YOUR ASSIGNMENT
Whenever a line of the material contains the string "MSNKQKIHLHCHSRPPSPDHDNVHNSVSQFRSMFHMRPLPSIYQFGQILGSLTRMKHYSTTTSLFKQMELKGIQSNLVILNIVIYCFWSLS", it should be copied.

DATA TO USE
####################
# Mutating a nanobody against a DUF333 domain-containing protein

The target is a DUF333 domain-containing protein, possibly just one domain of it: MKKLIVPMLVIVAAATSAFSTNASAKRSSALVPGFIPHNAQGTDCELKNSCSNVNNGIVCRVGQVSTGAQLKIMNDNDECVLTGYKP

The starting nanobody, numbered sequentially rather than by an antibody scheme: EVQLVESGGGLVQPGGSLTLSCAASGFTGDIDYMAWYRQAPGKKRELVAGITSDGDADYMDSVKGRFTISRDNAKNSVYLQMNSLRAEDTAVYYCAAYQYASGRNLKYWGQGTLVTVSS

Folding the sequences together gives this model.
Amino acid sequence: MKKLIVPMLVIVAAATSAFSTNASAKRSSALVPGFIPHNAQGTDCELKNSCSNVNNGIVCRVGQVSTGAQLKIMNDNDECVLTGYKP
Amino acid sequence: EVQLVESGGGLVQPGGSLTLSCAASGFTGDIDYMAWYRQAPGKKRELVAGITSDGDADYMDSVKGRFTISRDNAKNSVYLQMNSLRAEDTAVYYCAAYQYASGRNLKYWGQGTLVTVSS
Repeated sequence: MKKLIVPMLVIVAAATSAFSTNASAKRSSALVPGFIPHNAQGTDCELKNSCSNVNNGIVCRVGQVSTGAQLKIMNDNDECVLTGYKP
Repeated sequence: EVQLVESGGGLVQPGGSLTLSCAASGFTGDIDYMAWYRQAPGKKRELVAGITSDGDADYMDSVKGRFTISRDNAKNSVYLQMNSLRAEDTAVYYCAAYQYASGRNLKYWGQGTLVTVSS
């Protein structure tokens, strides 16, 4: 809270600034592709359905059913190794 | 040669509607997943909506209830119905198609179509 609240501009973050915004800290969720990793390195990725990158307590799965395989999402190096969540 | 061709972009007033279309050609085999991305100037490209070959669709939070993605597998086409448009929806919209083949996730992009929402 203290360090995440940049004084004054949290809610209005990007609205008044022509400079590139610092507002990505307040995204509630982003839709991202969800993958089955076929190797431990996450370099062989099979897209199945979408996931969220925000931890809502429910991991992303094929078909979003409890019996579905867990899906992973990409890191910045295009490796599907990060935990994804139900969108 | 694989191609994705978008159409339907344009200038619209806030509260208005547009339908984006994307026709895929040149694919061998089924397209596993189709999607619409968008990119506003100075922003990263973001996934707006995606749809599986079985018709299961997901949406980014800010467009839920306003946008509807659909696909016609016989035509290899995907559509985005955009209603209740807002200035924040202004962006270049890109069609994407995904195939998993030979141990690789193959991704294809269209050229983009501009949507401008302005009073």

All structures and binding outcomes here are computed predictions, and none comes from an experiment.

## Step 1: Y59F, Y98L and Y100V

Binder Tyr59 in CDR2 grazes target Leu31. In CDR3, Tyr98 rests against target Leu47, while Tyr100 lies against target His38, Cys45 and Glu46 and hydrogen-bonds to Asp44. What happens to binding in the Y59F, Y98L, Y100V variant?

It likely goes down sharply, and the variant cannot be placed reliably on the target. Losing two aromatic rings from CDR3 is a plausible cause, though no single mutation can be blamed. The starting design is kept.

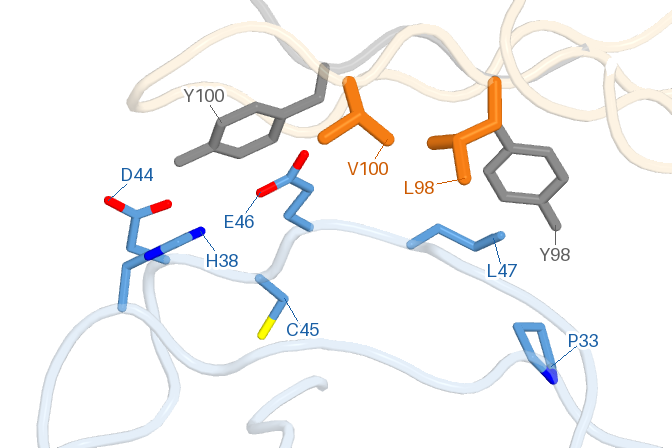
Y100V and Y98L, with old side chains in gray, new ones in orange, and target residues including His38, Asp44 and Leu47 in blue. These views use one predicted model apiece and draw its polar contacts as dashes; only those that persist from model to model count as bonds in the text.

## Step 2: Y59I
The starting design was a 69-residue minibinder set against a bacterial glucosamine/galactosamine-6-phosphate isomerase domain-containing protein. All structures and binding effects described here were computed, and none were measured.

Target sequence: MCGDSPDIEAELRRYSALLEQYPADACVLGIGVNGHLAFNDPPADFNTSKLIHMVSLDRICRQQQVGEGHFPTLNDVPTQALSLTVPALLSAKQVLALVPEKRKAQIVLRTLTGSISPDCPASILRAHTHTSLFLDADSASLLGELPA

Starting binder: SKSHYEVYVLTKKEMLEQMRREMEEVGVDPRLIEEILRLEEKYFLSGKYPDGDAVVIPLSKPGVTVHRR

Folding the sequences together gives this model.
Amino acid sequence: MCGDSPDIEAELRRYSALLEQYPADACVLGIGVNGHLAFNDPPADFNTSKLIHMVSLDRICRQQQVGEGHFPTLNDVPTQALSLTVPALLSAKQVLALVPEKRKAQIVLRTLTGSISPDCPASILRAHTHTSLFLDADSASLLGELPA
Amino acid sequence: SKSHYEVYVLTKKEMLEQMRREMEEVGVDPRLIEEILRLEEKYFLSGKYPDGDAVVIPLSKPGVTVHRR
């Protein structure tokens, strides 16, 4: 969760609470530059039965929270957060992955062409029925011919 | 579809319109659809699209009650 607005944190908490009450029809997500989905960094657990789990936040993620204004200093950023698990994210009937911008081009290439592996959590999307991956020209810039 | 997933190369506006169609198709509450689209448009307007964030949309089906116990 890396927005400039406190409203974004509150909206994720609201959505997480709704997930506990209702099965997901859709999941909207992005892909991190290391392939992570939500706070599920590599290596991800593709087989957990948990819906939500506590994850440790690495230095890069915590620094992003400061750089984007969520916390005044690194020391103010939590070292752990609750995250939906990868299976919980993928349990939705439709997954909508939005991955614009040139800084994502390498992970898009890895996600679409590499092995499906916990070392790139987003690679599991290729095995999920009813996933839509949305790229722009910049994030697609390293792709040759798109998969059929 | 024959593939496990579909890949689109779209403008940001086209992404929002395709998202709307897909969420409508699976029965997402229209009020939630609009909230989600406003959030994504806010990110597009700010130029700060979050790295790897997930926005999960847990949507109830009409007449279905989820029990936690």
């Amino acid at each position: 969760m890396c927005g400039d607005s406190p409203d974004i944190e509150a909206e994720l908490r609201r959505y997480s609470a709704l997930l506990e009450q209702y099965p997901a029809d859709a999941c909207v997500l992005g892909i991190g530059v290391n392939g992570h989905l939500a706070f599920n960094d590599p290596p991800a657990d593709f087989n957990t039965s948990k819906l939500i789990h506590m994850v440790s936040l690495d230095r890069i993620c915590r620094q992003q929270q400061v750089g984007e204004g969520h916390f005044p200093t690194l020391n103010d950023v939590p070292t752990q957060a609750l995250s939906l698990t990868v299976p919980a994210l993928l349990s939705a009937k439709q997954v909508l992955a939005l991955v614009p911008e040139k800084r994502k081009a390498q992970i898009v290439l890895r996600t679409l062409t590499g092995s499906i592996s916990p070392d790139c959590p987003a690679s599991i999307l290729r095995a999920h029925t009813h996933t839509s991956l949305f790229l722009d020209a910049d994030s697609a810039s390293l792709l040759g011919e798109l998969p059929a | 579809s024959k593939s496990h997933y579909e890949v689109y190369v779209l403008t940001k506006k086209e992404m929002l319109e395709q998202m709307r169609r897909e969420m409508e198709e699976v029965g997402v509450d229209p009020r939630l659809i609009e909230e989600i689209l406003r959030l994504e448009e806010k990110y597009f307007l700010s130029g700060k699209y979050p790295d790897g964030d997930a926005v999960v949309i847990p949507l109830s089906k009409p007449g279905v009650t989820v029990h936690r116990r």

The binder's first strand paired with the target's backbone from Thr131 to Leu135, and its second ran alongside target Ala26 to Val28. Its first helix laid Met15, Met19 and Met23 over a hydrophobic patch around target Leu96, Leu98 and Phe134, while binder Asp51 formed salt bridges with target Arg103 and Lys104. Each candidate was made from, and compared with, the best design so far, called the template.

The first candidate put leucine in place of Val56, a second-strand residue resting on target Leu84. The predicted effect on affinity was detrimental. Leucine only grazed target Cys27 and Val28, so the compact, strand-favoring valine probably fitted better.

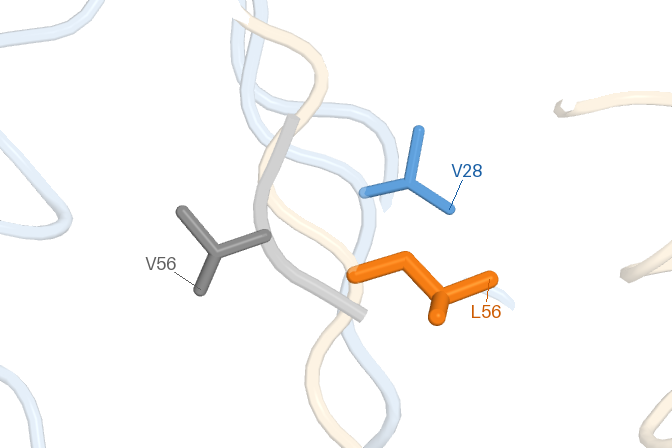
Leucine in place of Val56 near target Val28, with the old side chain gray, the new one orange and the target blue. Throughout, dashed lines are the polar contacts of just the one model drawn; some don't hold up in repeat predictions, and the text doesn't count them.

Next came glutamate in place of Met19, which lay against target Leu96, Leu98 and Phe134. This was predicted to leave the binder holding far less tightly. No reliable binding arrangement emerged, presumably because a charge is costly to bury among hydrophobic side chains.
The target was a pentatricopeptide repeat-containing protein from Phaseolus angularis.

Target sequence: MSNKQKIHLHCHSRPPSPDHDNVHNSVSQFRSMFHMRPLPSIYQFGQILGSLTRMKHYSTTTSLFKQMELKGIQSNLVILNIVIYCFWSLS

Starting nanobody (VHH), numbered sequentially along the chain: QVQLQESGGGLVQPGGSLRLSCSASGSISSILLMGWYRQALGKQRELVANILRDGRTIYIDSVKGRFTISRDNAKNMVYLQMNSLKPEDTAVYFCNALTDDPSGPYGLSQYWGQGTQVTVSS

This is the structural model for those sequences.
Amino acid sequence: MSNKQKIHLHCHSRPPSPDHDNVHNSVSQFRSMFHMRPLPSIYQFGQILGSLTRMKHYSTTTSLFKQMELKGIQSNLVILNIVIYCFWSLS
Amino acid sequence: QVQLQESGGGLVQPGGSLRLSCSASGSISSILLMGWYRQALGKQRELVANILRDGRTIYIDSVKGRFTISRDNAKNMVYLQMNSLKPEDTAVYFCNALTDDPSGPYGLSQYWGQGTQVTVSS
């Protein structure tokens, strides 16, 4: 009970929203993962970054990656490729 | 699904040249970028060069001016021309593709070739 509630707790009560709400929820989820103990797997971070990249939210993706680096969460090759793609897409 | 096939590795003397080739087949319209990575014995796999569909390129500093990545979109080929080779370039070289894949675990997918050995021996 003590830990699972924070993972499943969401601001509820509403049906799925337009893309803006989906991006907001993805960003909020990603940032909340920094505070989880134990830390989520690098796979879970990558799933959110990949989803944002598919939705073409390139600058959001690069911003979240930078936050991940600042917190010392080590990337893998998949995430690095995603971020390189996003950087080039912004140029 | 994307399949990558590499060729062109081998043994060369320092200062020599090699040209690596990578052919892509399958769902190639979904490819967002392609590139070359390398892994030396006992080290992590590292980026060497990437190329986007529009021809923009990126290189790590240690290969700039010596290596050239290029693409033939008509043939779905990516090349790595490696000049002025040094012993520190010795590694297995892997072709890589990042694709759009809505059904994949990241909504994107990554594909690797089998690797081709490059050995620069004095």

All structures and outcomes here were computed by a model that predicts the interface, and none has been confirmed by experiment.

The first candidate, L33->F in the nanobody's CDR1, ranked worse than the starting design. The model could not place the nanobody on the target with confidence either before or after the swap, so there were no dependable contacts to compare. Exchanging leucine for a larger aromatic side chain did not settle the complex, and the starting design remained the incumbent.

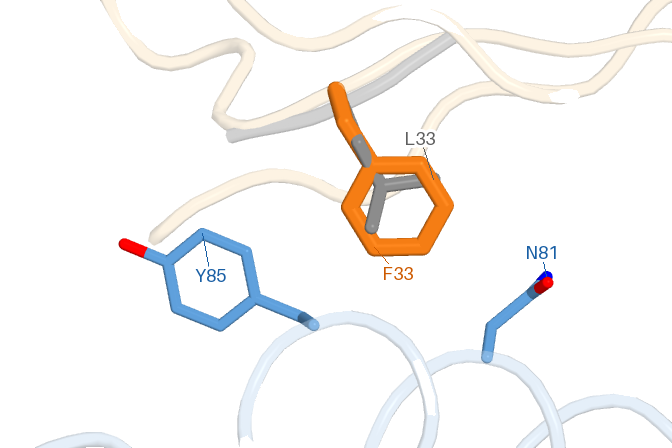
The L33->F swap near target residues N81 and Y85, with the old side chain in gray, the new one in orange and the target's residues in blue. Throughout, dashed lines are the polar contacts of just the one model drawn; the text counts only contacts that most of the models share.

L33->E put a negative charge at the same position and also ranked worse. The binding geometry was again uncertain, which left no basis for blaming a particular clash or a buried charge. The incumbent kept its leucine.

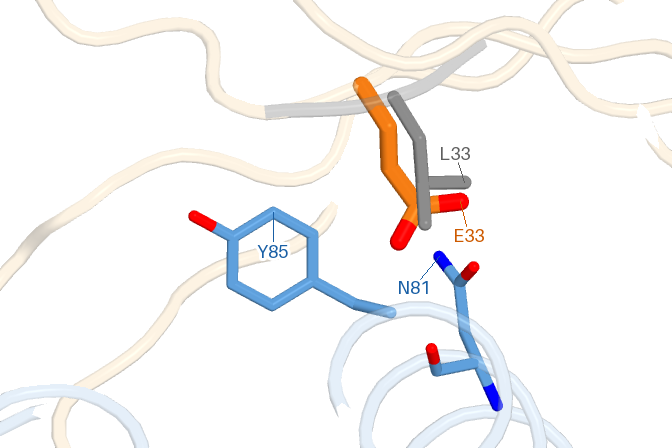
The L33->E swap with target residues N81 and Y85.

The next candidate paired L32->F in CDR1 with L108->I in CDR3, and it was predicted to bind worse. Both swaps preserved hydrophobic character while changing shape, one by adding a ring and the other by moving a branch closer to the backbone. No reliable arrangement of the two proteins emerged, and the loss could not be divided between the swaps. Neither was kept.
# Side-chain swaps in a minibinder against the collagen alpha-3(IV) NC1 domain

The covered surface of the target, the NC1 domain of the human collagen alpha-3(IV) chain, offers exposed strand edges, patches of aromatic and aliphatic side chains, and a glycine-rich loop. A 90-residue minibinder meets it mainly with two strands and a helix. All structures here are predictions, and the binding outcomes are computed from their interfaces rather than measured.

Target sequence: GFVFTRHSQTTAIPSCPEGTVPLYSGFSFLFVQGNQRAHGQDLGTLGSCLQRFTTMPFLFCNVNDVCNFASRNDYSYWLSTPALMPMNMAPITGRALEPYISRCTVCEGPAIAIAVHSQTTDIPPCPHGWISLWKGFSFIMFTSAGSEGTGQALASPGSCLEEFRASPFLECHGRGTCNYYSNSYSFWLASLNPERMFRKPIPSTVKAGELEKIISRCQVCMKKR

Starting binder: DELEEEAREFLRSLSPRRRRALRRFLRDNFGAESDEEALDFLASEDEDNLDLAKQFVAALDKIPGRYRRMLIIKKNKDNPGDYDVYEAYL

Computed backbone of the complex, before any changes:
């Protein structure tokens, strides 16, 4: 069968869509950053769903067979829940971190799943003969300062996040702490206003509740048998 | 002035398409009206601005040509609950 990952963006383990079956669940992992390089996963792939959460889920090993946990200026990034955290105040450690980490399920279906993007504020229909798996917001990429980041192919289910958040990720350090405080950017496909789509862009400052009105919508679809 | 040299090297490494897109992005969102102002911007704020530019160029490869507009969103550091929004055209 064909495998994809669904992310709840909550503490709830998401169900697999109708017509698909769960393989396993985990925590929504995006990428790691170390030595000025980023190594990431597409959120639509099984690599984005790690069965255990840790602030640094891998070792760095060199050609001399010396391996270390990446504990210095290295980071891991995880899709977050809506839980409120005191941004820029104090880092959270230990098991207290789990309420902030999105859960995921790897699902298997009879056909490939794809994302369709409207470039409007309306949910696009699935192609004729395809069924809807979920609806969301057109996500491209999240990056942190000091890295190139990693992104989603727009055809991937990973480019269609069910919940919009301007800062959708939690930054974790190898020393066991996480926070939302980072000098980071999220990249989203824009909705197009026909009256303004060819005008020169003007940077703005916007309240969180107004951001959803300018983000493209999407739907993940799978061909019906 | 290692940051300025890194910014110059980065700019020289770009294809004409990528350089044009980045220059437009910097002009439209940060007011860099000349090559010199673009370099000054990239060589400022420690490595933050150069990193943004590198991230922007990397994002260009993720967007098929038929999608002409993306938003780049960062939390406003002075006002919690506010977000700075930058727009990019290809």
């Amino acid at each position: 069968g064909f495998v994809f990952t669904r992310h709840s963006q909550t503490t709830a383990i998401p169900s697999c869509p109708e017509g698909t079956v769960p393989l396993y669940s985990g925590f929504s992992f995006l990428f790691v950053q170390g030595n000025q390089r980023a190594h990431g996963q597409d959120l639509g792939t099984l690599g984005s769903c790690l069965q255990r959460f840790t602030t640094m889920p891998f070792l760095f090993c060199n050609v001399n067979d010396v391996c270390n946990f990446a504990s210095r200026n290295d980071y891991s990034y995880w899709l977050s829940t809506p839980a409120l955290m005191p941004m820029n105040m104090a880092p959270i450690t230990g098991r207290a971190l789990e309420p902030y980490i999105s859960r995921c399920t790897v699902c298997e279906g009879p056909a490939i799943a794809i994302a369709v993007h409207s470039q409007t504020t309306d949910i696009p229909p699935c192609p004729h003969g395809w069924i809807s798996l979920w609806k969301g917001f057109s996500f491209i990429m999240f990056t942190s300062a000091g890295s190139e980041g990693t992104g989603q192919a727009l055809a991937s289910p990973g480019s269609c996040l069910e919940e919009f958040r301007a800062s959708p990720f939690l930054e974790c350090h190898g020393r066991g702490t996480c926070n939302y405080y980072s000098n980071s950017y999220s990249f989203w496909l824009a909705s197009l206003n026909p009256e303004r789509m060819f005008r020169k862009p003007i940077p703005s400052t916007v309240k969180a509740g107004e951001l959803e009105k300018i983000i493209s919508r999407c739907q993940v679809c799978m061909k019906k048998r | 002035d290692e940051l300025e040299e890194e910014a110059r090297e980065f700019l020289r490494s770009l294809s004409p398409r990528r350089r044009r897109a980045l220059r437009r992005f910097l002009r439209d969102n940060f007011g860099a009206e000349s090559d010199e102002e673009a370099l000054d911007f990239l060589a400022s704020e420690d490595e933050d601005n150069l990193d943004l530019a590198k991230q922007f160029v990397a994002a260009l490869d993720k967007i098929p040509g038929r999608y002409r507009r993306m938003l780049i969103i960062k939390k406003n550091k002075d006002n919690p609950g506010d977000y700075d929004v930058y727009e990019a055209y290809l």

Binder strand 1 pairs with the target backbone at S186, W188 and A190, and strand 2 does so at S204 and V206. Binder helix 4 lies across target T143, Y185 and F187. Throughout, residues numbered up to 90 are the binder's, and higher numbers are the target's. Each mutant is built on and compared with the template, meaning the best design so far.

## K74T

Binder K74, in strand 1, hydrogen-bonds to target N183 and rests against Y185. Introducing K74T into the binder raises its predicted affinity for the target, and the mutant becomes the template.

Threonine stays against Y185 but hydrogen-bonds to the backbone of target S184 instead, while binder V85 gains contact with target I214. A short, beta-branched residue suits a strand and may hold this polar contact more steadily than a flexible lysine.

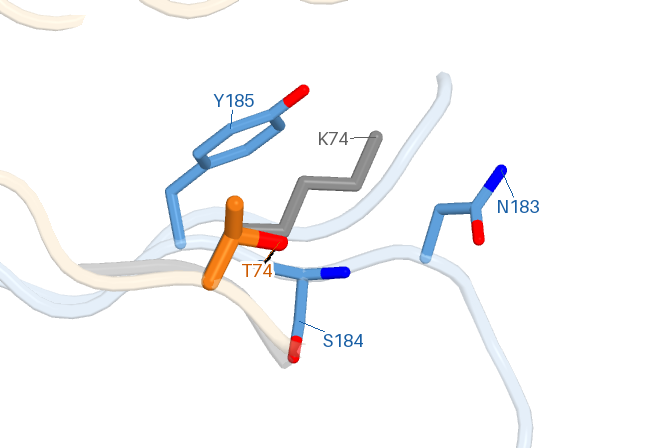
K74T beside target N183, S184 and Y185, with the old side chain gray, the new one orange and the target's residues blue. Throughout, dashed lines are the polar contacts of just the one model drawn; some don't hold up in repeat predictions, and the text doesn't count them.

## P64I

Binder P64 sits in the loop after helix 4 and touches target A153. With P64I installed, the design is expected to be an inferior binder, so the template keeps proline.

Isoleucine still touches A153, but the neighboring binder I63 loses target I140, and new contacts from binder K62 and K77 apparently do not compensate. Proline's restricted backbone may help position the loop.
####################
RESPONSE
Target sequence: MSNKQKIHLHCHSRPPSPDHDNVHNSVSQFRSMFHMRPLPSIYQFGQILGSLTRMKHYSTTTSLFKQMELKGIQSNLVILNIVIYCFWSLS
Amino acid sequence: MSNKQKIHLHCHSRPPSPDHDNVHNSVSQFRSMFHMRPLPSIYQFGQILGSLTRMKHYSTTTSLFKQMELKGIQSNLVILNIVIYCFWSLS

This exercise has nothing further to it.